You don’t need me to tell you, Beloved, that we live in divided times. That we’re constantly being asked to pick a side, to choose: men or women, gay or straight, cis or trans, citizen or immigrant, conservative or progressive. Choose, choose, choose—and sometimes the right thing to do is to choose, because silence always benefits power, always benefits the oppressor, as holocaust survivor Elie Wiesel reminds us. Yet, we come to this place world-weary. We don’t want to choose, we want unity. Our hearts are heavy, and we seek a place where divisions might cease. But the liturgy doesn’t ask us—doesn’t want us— to pretend that what divides us is somehow checked at the door. The liturgy doesn’t overcome division with some kind of “you’re ok/I’m ok/everything’s alright” platitude. The liturgy doesn’t let us sit here with every intention of continuing to hurt one another when our hour’s up, with every intention of ignoring one another come Monday morning when we punch our time clock.

The liturgy overcomes division by transforming us—sometimes momentarily—but regularly, consistently…transforming us more and more into who we already are in Christ. When we were the church with the tents,worshiping on the parking circle, during the pandemic, there is one Sunday worship that I remember so clearly.Not only were we outside for worship, but the Sunday morning religious ed at Beth Shalom was too. And as we opened our worship with confession, they started to sing, turning to face the east to greet the morning. And as they finished, our worship turned to the hymn of praise, and there we were, facing them, and it was as if we were singing to one another across the chasm of faith and the state of the world then. Then, as now, we were divided, but in liturgy we were transformed. This is what the kin-dom could look like.
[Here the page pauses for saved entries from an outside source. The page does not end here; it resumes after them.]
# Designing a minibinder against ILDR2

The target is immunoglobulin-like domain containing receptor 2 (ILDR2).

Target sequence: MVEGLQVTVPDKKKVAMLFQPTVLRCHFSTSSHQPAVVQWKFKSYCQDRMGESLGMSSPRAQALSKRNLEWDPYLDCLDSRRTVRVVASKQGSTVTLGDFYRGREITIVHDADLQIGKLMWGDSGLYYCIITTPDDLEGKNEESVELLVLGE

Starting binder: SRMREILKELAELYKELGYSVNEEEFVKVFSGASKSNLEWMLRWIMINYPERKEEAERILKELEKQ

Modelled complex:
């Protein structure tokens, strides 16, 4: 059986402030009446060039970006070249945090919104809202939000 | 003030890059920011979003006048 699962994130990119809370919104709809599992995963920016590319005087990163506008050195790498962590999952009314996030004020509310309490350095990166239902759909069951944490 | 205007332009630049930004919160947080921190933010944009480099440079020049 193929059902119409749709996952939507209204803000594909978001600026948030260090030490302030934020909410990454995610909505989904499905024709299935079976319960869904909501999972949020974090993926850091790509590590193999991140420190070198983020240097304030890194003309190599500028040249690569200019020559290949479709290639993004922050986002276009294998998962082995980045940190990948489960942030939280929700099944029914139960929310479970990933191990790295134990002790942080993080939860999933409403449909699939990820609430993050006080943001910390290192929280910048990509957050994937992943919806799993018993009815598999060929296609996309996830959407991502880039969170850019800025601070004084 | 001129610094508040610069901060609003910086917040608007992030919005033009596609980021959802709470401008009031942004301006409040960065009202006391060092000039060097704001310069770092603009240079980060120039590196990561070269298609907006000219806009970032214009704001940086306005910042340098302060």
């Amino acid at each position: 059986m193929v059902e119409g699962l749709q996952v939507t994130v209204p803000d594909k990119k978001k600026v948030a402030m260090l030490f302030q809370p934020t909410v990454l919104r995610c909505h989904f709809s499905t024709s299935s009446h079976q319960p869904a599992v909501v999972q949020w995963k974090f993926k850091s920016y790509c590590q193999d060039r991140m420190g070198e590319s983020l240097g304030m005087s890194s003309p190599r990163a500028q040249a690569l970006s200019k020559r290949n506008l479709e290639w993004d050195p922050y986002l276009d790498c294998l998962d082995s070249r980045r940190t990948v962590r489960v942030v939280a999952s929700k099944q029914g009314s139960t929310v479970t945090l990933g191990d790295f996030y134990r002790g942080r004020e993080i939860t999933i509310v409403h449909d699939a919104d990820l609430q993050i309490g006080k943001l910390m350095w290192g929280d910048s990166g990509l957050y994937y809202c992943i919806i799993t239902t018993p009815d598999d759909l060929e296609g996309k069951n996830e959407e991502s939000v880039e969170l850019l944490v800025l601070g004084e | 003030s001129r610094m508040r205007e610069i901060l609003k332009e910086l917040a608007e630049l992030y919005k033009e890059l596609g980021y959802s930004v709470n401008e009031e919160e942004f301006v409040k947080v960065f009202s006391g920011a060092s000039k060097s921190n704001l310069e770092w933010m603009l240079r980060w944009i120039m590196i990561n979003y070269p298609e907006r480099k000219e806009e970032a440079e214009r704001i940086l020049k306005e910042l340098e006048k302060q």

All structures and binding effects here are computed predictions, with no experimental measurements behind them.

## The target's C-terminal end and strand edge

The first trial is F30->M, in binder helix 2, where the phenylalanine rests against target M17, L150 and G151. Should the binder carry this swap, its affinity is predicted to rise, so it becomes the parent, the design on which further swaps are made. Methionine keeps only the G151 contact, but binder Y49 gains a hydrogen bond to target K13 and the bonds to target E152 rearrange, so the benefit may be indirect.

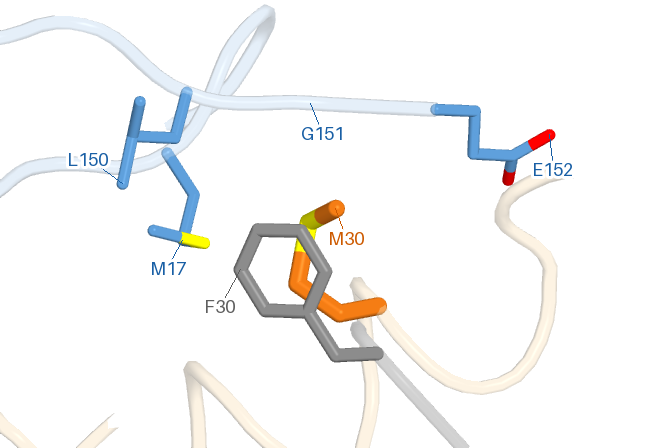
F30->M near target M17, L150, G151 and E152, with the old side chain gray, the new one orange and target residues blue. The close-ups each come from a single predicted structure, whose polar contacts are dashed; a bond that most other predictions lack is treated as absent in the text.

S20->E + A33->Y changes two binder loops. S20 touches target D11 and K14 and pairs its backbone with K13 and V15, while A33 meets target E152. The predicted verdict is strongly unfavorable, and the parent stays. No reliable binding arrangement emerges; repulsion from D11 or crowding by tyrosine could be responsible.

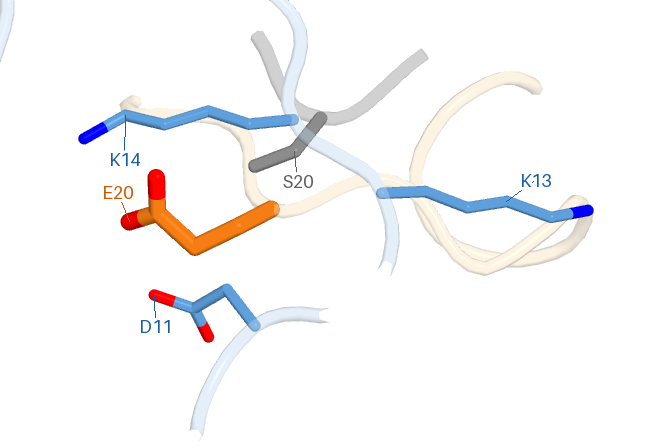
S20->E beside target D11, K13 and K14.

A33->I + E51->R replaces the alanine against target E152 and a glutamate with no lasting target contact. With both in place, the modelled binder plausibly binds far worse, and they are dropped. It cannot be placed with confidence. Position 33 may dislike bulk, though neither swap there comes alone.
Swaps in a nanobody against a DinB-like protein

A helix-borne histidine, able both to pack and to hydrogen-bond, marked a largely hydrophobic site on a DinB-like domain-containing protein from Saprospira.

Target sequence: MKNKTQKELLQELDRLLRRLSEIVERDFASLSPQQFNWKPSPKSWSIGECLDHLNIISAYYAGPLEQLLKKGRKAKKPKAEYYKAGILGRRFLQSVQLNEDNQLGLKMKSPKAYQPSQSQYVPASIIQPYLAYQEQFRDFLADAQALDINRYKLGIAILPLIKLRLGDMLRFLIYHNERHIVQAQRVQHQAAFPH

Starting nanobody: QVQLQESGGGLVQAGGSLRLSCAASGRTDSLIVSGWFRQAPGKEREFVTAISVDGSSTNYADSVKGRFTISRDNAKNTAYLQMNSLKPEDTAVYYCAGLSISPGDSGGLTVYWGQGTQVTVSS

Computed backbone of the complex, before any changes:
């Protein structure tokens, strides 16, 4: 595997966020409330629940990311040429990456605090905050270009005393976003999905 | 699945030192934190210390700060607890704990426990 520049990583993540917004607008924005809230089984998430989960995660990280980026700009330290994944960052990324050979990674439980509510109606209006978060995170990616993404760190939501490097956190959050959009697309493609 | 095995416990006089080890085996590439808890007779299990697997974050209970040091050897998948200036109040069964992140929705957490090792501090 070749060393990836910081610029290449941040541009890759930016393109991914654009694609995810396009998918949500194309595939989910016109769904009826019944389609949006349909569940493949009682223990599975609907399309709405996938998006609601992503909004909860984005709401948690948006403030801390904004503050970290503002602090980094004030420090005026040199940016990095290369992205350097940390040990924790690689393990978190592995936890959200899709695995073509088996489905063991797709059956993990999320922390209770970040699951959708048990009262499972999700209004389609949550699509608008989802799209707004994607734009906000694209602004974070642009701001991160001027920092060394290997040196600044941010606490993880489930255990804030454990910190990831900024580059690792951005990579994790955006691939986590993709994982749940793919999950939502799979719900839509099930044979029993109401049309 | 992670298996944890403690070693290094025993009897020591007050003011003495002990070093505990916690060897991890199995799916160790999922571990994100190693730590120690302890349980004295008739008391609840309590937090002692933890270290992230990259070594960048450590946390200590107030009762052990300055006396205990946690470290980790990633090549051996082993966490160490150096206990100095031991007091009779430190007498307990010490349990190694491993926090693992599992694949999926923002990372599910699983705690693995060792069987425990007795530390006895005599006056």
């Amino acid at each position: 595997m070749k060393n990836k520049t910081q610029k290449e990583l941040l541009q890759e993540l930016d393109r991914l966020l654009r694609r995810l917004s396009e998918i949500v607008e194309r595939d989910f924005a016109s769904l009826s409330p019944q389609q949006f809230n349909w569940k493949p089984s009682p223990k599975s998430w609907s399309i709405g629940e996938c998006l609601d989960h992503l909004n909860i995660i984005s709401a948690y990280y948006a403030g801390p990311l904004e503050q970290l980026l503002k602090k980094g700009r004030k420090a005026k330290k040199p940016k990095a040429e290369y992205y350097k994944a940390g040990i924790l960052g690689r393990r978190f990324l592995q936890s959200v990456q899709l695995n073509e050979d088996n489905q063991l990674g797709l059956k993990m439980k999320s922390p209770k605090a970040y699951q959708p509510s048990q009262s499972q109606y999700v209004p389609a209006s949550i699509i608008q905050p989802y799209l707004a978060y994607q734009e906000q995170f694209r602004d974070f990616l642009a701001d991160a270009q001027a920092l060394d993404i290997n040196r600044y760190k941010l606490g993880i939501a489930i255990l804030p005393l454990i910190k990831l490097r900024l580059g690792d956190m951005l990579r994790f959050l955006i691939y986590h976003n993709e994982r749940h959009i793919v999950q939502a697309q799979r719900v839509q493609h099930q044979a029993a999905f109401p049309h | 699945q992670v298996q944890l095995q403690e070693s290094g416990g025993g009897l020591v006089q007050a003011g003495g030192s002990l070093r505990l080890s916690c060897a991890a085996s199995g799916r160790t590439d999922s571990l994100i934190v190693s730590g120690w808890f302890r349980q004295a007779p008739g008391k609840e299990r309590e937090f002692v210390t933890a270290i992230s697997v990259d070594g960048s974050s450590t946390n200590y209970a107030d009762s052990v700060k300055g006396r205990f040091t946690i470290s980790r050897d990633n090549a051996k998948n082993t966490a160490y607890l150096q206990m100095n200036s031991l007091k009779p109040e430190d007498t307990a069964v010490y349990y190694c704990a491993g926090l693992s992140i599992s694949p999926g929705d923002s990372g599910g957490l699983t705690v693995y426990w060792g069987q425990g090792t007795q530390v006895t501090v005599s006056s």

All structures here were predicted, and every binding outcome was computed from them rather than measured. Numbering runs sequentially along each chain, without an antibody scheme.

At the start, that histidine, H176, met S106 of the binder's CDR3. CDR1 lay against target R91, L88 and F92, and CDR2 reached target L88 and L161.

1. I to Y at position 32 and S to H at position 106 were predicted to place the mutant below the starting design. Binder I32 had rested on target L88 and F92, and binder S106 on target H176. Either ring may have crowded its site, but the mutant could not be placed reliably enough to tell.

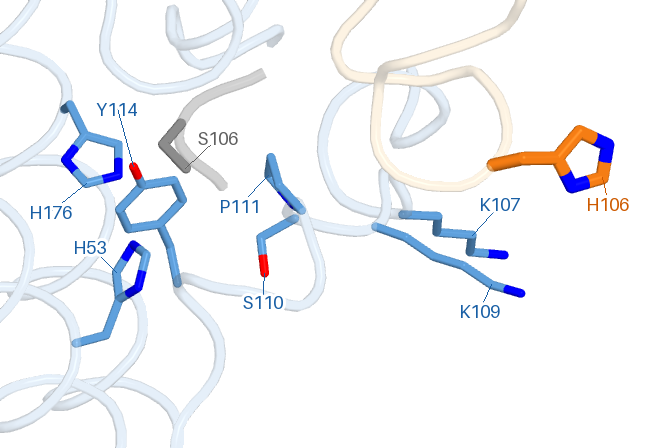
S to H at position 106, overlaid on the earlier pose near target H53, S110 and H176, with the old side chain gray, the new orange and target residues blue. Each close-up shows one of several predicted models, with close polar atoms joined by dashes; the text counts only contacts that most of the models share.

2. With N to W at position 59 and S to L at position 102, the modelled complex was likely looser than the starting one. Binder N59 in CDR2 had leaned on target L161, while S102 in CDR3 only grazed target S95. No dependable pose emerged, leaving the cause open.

At the center of our liturgy, the meal, God comes alongside side us. God comes to us, appearing in, with, and under bread and wine, present in, with, and under the people gathered. We are gathered as a people, we remember God’s saving work, we enjoy a taste of the feast to come. And, in this moment we, ourselves… we, too become a foretaste of the feast to come. In his book, The Life We’re Looking For, Andy Crouch quotes one of his friends who says, “Most of us want to be a force, but Jesus calls us to be a taste.” That is what the kin-dom could look like. God transforms us, Beloved, into a taste, into a holy communion which God offers to the worldto cross chasms of our own making, and bridging every divide. Amen.